What is expected.
Scan the entries for lines containing the string "minibinder". Reply with how many there are, and nothing else.

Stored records
------------------------------------------------------------------------

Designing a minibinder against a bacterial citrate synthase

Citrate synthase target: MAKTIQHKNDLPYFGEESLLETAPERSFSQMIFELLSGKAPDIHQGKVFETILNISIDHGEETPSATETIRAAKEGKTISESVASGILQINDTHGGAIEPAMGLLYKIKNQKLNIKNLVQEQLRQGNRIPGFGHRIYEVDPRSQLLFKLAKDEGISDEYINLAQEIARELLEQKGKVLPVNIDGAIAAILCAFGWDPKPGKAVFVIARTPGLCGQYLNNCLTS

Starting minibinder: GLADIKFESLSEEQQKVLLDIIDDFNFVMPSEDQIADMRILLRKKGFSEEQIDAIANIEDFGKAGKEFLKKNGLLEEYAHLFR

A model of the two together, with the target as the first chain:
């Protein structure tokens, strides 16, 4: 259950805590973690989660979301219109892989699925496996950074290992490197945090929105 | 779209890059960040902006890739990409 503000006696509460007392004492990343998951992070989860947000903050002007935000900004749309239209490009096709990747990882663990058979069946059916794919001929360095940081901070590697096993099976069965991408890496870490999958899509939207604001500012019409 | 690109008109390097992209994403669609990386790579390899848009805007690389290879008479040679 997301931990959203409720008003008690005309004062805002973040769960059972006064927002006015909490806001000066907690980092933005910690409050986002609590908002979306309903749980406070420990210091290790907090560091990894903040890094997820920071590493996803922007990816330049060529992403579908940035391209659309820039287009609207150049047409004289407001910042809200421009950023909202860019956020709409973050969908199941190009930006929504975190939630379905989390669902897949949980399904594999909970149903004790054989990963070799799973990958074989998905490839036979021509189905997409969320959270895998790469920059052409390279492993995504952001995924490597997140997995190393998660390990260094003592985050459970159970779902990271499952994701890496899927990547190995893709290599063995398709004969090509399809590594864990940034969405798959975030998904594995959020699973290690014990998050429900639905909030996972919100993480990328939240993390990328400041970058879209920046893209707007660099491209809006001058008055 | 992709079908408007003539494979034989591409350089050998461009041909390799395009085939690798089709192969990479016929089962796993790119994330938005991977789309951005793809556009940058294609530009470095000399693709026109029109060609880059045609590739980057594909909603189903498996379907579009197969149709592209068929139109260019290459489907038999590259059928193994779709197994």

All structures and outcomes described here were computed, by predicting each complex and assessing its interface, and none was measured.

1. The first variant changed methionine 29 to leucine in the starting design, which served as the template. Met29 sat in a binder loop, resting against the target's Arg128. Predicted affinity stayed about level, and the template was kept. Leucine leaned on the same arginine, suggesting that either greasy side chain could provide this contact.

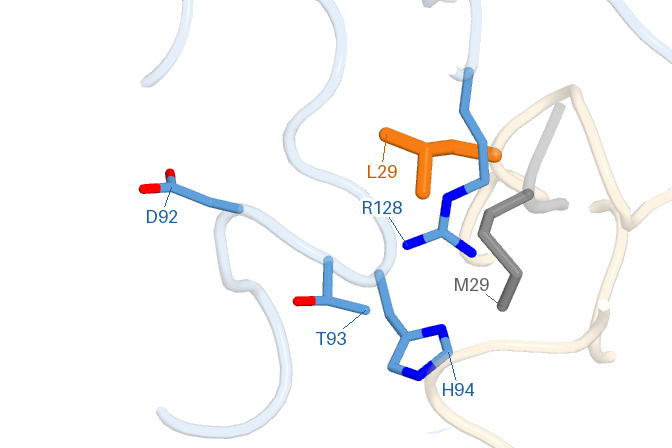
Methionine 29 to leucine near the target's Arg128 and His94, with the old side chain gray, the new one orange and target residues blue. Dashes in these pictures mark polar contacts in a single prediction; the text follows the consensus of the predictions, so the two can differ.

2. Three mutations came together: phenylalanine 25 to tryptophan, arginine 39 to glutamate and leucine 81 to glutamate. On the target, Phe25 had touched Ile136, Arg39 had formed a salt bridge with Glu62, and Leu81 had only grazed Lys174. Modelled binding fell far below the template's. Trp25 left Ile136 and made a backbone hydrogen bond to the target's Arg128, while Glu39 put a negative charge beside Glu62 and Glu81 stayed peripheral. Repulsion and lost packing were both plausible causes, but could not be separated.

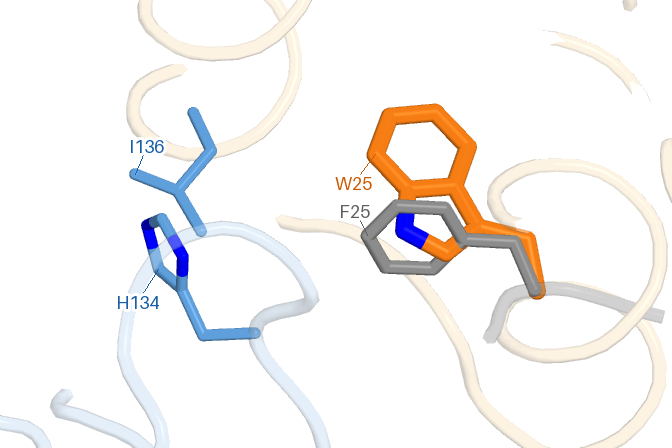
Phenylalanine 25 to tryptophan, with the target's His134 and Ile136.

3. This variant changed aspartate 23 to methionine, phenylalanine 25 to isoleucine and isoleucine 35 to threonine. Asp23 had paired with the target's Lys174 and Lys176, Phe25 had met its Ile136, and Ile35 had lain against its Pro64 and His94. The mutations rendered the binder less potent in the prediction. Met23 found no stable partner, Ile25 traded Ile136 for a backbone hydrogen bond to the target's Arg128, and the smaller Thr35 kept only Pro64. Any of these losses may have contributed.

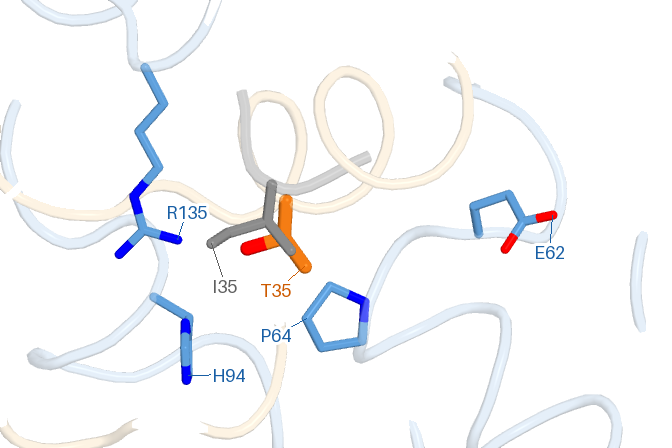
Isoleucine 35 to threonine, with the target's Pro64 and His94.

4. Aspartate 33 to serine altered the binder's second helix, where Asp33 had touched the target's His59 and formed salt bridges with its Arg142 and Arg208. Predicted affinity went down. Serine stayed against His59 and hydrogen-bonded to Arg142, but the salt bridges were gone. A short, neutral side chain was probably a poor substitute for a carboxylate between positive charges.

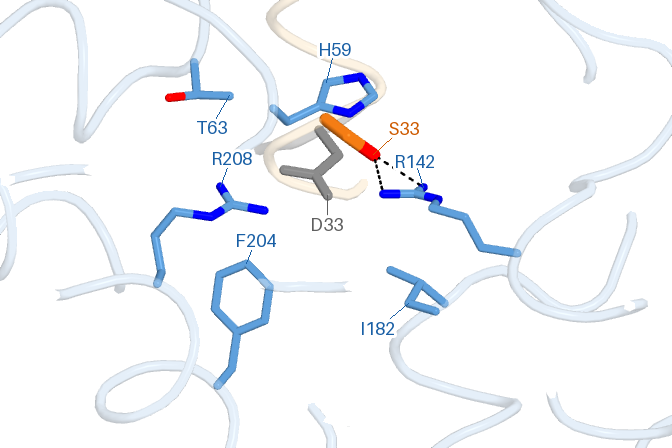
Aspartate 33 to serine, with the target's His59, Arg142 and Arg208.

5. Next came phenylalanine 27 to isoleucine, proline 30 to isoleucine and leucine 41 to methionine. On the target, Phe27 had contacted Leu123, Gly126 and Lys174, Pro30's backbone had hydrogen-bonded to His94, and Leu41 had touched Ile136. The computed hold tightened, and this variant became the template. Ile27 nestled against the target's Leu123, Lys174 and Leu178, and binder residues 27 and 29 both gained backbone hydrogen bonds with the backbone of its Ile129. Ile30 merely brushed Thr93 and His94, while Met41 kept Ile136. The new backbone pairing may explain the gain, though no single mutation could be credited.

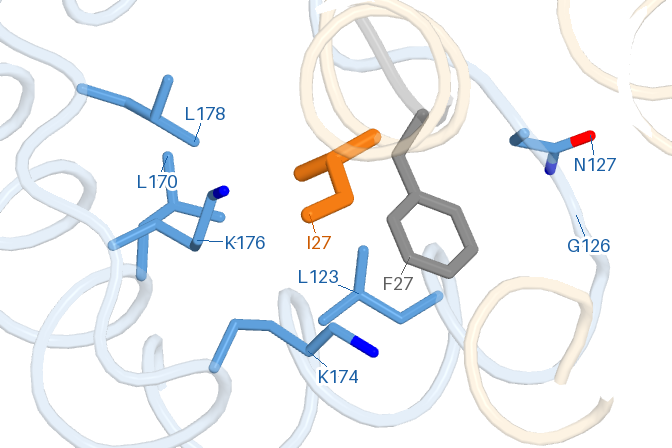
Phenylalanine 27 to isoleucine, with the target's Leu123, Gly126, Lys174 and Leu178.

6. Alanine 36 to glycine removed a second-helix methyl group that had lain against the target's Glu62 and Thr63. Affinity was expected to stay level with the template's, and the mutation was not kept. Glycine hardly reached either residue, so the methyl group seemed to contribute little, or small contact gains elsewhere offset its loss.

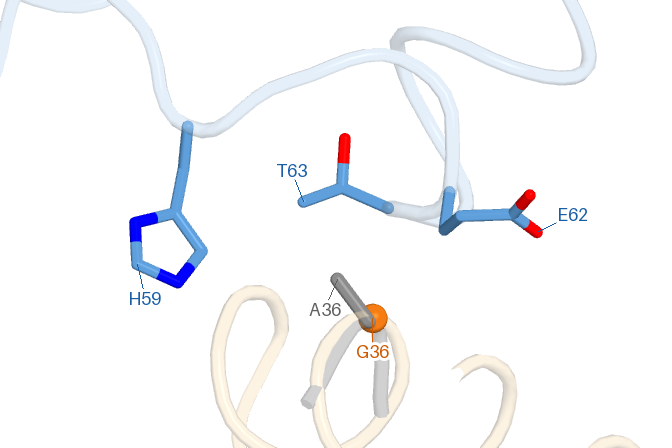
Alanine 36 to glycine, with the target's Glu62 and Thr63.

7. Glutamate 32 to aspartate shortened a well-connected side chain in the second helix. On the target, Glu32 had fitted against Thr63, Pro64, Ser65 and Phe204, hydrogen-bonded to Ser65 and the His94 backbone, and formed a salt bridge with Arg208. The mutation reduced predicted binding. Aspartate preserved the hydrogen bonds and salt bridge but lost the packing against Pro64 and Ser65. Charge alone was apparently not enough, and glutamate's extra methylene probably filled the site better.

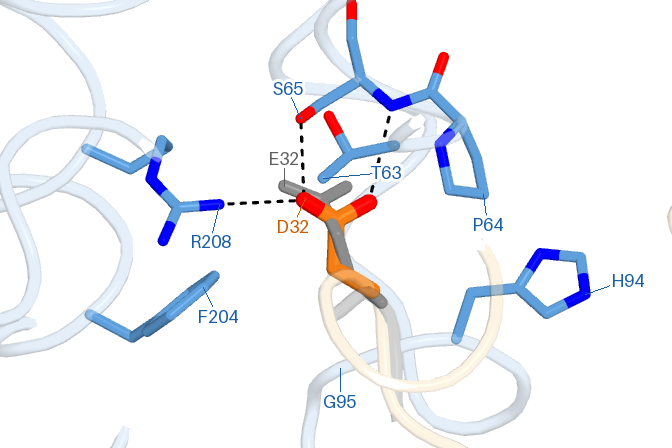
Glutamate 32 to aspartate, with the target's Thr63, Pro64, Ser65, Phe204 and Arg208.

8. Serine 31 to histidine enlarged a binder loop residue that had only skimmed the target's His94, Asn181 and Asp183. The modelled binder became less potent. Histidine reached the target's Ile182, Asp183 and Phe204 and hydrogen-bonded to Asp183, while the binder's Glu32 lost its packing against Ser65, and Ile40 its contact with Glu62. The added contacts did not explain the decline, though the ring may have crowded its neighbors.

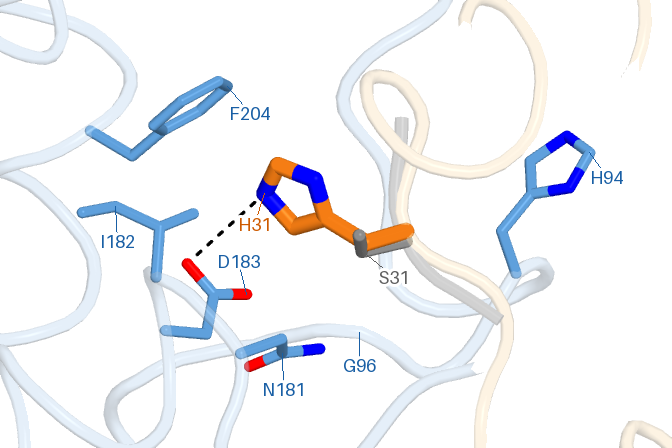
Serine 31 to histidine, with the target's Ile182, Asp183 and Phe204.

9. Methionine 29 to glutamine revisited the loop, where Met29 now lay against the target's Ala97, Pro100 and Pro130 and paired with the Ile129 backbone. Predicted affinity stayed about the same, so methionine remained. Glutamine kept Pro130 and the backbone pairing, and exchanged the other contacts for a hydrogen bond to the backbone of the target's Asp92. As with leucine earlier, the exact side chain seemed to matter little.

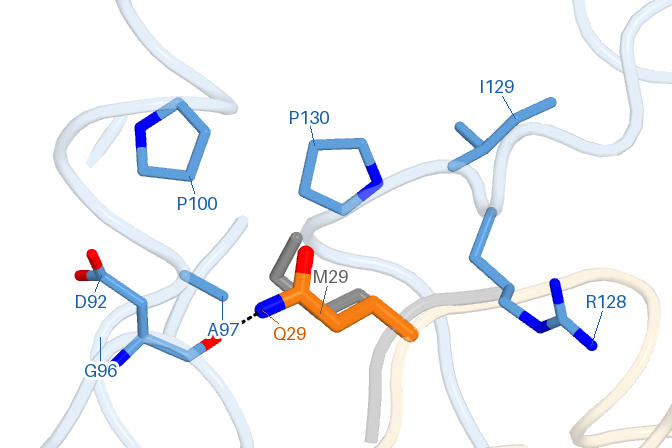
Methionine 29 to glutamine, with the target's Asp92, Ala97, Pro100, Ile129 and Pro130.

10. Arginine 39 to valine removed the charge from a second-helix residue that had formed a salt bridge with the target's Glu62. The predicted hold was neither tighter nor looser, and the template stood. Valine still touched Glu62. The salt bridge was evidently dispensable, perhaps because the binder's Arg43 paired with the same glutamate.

------------------------------------------------------------------------

Response below.
2